Schrauth believes he’ll play for a title under new Irish head coach Marcus Freeman. Within an hour of the conclusion of his introductory press conference at Notre Dame Dec. 6, Freeman got on a private jet with Irish offensive coordinator Tommy Rees en route to Fond du Lac to close on Schrauth, the nation’s No. 3 guard and No. 125 overall player per Rivals.

Hearing Freeman’s vision for Notre Dame was a key factor in Schrauth’s decision to choose the Irish, and he told the coaches during that visit that he would be committing to them.

“He made it known that they wanted me bad,” Schrauth said.

Brian Kelly leaving Notre Dame — and presumably offensive line coach Jeff Quinn, a longtime Kelly assistant who recruited the four-star recruit hard — didn’t faze Schrauth either.
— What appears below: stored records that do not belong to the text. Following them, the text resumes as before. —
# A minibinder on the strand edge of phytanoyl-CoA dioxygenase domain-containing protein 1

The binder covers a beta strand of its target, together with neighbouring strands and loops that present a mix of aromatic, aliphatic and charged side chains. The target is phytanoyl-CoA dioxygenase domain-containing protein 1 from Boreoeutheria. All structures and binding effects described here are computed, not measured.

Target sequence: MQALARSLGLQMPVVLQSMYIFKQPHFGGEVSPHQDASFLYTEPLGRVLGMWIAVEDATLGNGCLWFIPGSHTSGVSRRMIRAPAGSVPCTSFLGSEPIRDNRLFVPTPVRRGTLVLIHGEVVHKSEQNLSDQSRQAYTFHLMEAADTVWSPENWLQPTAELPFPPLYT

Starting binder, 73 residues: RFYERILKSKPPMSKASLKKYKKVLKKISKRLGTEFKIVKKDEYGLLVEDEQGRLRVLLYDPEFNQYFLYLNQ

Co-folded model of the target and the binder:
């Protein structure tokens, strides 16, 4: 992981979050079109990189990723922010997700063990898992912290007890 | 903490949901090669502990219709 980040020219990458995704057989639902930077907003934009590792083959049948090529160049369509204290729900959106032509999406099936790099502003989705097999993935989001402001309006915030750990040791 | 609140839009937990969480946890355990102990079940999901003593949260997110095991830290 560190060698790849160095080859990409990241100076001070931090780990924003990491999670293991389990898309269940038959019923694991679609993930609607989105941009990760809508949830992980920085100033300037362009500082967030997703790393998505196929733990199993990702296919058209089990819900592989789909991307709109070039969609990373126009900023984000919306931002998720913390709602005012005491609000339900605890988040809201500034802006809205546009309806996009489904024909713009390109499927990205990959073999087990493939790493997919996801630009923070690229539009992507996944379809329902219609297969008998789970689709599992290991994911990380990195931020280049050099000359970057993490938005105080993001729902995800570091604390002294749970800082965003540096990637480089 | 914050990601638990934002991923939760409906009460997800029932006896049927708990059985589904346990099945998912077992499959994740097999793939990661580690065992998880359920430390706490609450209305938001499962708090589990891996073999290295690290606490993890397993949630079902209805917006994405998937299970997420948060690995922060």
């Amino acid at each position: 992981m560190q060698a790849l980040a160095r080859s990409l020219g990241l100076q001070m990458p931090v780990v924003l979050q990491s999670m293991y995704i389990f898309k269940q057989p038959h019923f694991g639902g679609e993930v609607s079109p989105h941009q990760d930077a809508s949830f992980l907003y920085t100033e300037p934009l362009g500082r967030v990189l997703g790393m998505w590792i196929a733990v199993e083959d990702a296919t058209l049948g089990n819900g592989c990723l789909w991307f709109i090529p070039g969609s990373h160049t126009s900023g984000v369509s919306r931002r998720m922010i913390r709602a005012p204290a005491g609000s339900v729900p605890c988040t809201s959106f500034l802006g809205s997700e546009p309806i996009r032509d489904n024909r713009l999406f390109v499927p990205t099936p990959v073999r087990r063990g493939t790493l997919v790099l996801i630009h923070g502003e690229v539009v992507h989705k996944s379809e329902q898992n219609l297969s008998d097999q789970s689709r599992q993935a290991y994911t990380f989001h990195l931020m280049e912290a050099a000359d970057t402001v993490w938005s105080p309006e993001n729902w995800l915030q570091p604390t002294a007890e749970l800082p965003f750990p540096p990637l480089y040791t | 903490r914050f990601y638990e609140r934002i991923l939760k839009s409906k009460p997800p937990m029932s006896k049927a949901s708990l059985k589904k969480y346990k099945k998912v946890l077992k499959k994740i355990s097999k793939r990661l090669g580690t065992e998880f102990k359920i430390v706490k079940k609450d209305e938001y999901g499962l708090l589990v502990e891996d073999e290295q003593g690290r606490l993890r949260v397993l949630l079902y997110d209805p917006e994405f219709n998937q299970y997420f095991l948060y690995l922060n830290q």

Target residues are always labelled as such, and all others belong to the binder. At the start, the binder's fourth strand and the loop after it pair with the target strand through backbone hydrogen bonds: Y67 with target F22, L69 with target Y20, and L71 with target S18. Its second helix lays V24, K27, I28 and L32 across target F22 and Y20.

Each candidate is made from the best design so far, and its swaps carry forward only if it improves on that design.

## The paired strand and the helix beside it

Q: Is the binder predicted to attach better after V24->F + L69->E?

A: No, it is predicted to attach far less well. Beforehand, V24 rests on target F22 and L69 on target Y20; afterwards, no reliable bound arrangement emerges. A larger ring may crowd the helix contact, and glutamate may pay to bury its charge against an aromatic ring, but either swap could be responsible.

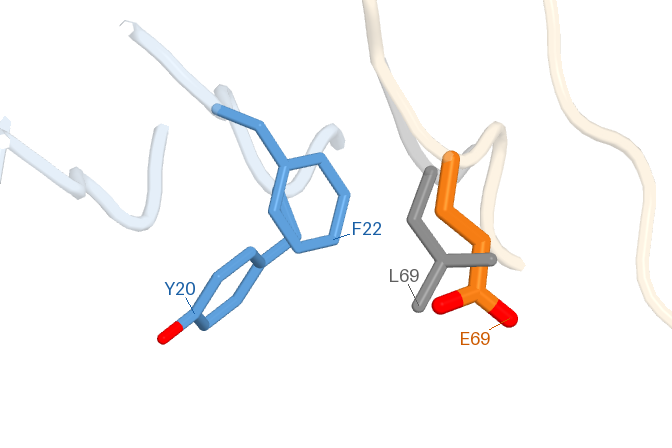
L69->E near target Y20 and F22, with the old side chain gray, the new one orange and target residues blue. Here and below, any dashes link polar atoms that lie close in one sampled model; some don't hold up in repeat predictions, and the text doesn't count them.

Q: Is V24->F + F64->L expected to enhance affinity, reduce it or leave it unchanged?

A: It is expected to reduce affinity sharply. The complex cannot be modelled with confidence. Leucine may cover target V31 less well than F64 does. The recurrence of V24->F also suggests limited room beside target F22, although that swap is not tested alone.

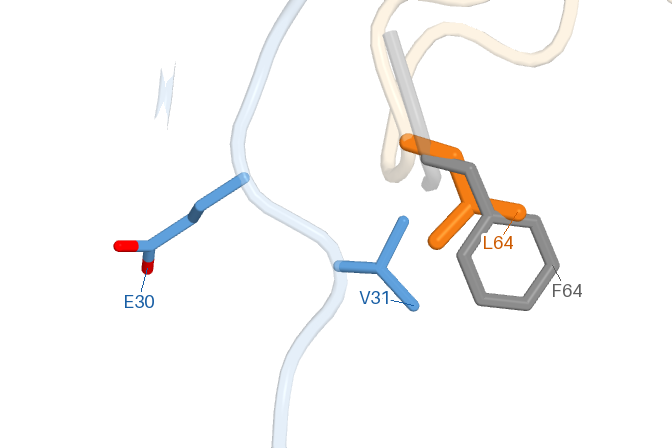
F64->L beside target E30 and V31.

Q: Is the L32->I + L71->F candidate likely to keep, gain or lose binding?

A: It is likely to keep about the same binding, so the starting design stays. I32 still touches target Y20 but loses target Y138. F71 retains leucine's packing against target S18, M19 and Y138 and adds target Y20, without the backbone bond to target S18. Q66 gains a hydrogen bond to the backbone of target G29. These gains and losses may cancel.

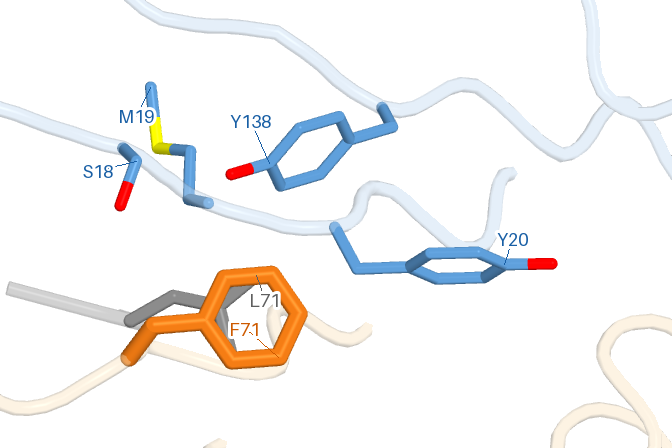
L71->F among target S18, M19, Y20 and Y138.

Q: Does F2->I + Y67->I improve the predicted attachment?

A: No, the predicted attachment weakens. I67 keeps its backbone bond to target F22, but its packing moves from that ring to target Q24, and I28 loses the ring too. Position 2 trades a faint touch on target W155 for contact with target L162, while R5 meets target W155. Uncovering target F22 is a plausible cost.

“When I heard that there was going to be a change, I wasn’t worried at all,” Schrauth explained. “I knew what was going to happen and kept that relationship with Coach Rees. He helped me through it all. He was honest with me the whole time. To hear that he wasn’t leaving and that Coach Freeman was getting the job was a good change for the program. It’s exactly what we need.”
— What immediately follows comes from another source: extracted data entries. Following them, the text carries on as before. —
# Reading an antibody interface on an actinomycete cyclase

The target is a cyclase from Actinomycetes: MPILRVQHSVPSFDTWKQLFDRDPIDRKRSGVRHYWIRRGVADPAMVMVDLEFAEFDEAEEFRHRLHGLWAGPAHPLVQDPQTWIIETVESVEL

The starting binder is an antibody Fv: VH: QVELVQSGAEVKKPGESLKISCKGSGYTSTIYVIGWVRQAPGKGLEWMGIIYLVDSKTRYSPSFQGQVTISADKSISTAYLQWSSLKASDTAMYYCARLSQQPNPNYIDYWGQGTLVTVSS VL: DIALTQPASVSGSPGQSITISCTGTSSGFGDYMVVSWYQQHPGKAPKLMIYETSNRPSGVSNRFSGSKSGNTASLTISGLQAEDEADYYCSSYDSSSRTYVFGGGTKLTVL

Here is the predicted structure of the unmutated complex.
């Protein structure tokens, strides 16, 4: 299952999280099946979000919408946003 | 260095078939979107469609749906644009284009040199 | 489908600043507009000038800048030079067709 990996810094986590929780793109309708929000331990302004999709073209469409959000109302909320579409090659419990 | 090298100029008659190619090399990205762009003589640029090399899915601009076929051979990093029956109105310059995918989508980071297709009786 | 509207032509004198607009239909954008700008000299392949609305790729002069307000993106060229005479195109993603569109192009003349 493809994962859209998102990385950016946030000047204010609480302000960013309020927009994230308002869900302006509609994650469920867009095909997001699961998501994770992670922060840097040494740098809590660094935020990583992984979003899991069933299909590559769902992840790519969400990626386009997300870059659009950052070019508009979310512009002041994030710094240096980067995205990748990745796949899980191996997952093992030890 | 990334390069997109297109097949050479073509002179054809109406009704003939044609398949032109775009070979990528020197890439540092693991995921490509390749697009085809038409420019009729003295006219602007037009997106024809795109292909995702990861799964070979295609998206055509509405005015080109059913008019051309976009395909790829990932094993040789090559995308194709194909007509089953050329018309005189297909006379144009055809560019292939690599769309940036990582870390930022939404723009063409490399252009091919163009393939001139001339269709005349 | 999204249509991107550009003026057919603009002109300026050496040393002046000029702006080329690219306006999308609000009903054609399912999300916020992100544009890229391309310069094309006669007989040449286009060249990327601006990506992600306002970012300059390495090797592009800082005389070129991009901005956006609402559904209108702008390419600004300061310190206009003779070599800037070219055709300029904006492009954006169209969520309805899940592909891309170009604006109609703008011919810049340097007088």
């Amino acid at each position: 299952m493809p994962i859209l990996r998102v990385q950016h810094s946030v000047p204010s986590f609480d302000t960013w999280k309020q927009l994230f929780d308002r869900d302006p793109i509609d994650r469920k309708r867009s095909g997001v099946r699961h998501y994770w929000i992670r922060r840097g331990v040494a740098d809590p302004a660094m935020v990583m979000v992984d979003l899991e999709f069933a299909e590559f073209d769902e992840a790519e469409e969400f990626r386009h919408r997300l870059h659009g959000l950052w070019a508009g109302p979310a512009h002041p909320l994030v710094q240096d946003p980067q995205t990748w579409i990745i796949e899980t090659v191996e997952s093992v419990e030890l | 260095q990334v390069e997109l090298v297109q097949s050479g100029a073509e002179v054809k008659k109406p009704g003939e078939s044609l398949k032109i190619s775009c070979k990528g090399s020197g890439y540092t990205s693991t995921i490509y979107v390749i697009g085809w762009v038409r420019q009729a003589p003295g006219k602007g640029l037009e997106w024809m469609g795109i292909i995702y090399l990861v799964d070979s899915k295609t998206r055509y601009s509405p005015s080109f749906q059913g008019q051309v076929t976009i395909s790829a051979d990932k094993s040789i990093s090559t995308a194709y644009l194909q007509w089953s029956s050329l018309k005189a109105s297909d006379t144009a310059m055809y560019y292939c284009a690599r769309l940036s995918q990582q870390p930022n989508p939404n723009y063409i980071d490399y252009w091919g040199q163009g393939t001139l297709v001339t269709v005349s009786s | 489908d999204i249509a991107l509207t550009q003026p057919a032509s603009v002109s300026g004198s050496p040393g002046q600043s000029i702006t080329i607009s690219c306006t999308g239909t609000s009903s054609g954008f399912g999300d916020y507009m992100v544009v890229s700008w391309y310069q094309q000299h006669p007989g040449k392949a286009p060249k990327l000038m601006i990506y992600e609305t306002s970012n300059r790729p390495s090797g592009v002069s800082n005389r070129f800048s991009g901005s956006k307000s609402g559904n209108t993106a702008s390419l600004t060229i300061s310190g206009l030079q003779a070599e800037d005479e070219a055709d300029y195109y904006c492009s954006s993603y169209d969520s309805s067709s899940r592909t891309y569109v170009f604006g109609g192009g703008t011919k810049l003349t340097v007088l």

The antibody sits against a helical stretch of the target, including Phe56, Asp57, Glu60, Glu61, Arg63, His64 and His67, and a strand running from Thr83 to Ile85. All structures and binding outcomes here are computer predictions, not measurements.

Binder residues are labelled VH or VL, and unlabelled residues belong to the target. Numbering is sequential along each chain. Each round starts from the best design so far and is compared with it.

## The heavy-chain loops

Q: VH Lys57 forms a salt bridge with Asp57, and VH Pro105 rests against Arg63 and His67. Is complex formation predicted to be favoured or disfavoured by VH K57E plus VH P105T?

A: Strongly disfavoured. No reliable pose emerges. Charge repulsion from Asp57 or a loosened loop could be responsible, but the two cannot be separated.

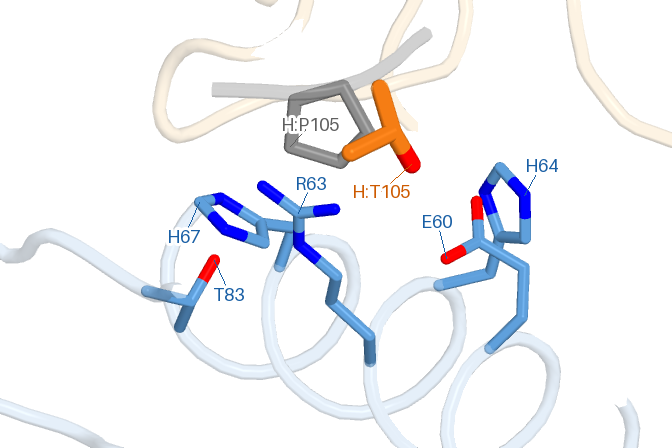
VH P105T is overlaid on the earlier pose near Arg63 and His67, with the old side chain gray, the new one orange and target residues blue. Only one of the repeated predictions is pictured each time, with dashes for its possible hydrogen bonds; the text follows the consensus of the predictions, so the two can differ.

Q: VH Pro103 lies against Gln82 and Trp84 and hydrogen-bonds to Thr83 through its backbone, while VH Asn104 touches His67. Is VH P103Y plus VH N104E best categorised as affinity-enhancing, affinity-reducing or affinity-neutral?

Schrauth praises Rees for the job he did in his recruitment.

“He was great,” Schrauth stated. “He kept it straight with me throughout the whole process. He was really good to my family and said that there’s a need for people at my position, and that was important to me. I want to get on the field as early as possible.

“It was a long, long recruiting process, and I dragged it out for quite a while. I didn’t want to do it. But he stuck with me the whole time. He was constantly sending me text messages, and I was reaching out, too. He was always trying to get me at their games and telling me what my future would look like there. It’s time to put that plan to work.”
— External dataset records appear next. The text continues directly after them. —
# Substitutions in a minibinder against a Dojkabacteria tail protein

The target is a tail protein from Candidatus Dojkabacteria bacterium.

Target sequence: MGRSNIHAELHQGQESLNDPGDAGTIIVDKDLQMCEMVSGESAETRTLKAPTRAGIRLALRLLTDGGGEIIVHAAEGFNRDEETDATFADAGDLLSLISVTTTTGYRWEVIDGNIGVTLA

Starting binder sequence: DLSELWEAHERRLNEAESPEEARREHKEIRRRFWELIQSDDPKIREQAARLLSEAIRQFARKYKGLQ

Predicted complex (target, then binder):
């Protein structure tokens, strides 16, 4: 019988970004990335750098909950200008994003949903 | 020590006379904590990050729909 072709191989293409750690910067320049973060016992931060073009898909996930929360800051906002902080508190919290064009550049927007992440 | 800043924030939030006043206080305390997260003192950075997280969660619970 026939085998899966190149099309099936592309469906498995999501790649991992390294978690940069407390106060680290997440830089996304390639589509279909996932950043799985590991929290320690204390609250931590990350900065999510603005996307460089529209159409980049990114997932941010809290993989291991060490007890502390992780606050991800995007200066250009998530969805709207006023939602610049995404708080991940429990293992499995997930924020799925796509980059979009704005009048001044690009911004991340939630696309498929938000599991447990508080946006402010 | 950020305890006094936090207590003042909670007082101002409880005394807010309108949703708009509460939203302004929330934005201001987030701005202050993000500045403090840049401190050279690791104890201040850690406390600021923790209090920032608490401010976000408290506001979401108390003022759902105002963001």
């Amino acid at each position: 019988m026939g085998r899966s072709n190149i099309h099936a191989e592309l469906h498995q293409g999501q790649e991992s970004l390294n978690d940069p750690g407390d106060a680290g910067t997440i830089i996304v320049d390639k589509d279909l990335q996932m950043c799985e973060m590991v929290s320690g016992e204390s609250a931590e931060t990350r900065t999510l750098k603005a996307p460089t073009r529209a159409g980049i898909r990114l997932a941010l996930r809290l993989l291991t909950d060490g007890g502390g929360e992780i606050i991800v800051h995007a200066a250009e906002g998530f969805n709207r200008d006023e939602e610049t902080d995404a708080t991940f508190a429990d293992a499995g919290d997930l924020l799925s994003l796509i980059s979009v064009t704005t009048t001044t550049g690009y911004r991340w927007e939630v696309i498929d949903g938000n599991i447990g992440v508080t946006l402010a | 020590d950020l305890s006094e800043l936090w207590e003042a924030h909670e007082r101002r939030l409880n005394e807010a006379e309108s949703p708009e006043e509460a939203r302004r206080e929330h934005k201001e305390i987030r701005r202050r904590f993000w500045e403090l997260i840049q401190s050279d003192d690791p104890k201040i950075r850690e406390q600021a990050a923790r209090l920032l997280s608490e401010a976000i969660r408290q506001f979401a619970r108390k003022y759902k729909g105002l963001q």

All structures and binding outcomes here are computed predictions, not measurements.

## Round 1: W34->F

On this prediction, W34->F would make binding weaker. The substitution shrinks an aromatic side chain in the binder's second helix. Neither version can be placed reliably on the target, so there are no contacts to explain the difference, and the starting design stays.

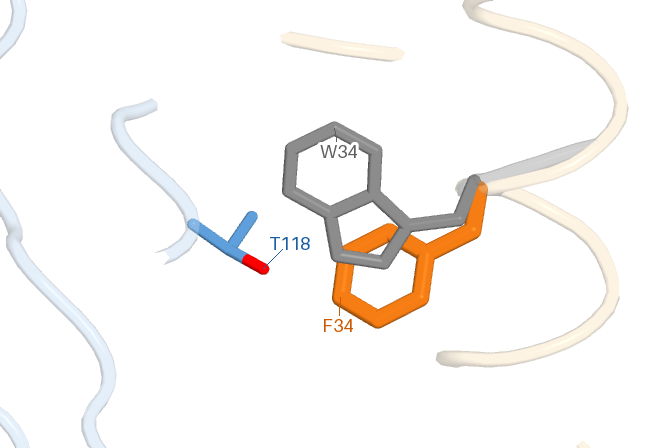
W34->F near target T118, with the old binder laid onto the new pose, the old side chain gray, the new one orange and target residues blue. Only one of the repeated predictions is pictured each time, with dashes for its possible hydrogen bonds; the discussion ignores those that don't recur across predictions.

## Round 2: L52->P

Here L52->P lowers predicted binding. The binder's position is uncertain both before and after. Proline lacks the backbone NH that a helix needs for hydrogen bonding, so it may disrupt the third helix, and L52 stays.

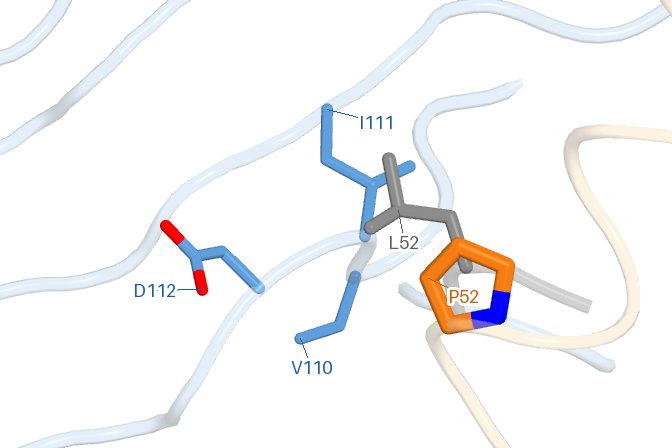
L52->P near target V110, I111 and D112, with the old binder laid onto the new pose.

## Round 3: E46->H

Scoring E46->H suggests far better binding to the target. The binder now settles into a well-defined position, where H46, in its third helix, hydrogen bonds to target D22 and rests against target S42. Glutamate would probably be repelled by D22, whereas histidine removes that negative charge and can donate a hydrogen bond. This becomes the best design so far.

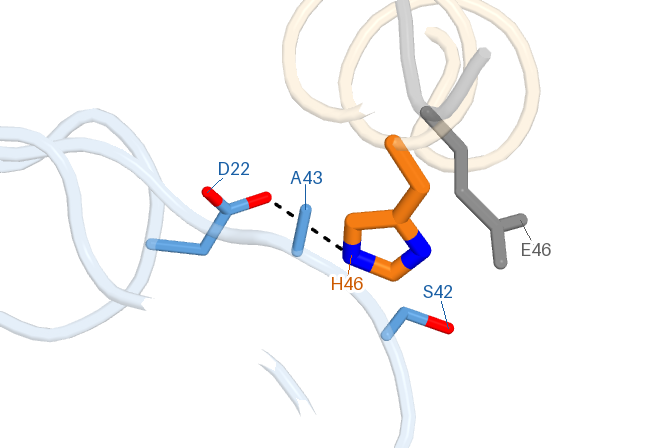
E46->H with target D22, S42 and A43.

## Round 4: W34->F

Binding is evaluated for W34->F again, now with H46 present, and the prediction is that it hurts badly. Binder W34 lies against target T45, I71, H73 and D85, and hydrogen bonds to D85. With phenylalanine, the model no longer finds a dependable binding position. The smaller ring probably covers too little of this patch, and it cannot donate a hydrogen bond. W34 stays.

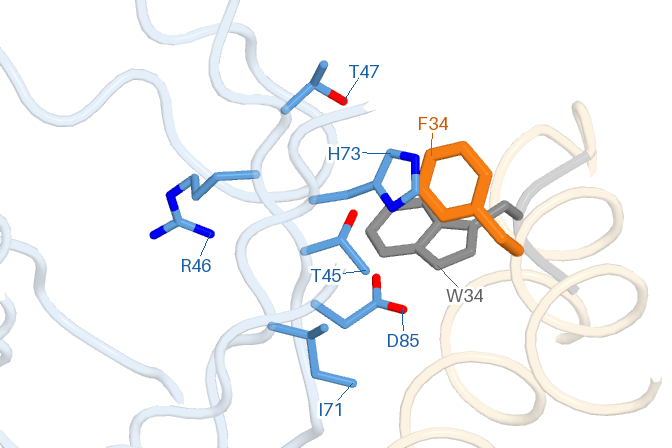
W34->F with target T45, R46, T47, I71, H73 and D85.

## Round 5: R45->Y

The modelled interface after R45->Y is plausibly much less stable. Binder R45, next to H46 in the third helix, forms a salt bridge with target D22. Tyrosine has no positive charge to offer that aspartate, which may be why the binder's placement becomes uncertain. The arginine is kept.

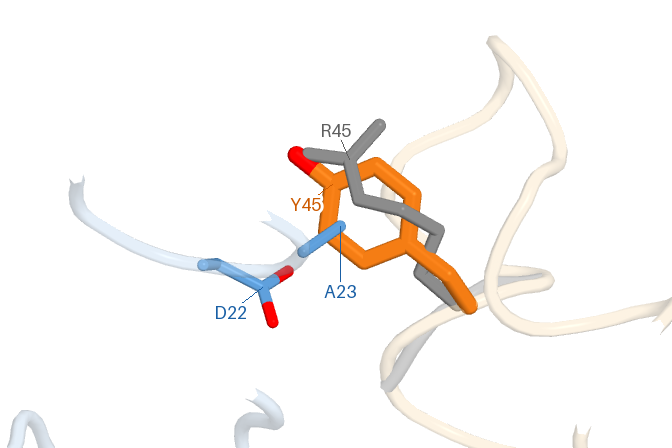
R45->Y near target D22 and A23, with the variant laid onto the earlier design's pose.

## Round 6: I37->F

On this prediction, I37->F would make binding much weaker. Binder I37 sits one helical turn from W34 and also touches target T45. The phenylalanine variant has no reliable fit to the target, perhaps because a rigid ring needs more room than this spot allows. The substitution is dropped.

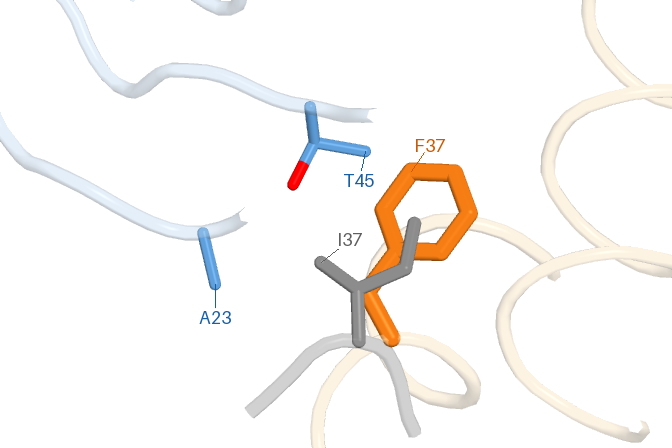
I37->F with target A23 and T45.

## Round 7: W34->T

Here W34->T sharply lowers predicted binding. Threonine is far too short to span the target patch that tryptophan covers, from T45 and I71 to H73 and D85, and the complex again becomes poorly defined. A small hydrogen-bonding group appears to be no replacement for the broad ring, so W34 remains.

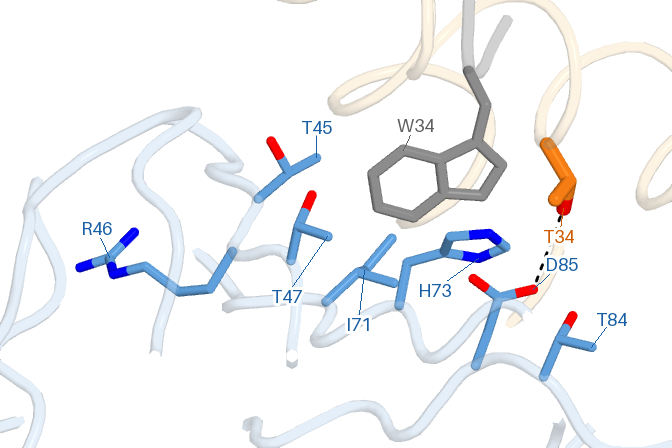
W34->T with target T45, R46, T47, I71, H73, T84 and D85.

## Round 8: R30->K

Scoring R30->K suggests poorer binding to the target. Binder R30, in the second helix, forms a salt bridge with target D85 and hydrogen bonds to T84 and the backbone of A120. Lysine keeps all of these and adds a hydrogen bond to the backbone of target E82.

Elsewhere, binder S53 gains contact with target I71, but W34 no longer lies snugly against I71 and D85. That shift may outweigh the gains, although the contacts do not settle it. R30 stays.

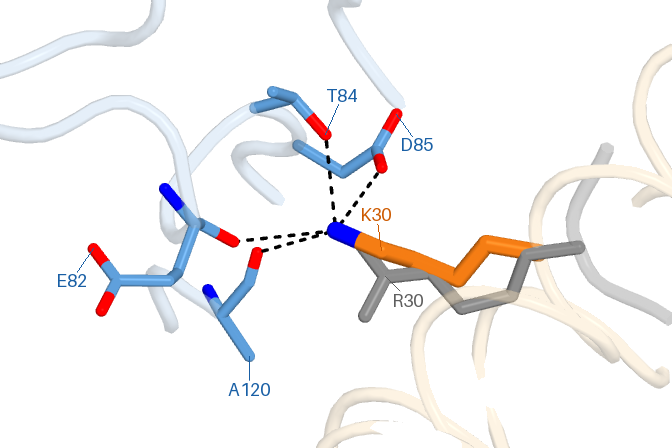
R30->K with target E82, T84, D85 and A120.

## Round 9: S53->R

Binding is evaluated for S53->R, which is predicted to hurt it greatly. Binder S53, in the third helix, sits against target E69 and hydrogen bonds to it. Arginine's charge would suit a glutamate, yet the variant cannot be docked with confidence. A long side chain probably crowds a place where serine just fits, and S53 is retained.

The 6-4, 272-pounder likely projects as an interior offensive lineman, but he is open to playing anywhere on the line.

“Wherever they see I can get on the field the earliest and can have the most potential is where I want to be,” Schrauth said. “I’m going to work my ass off at any position. They’ve talked about working me at all five spots.”

Schrauth will enroll at Notre Dame in January and take part in spring ball.

“I’m ready to get to work,” he said. “I’m going to bring a nasty edge to the offensive line room. It’s going to be great.”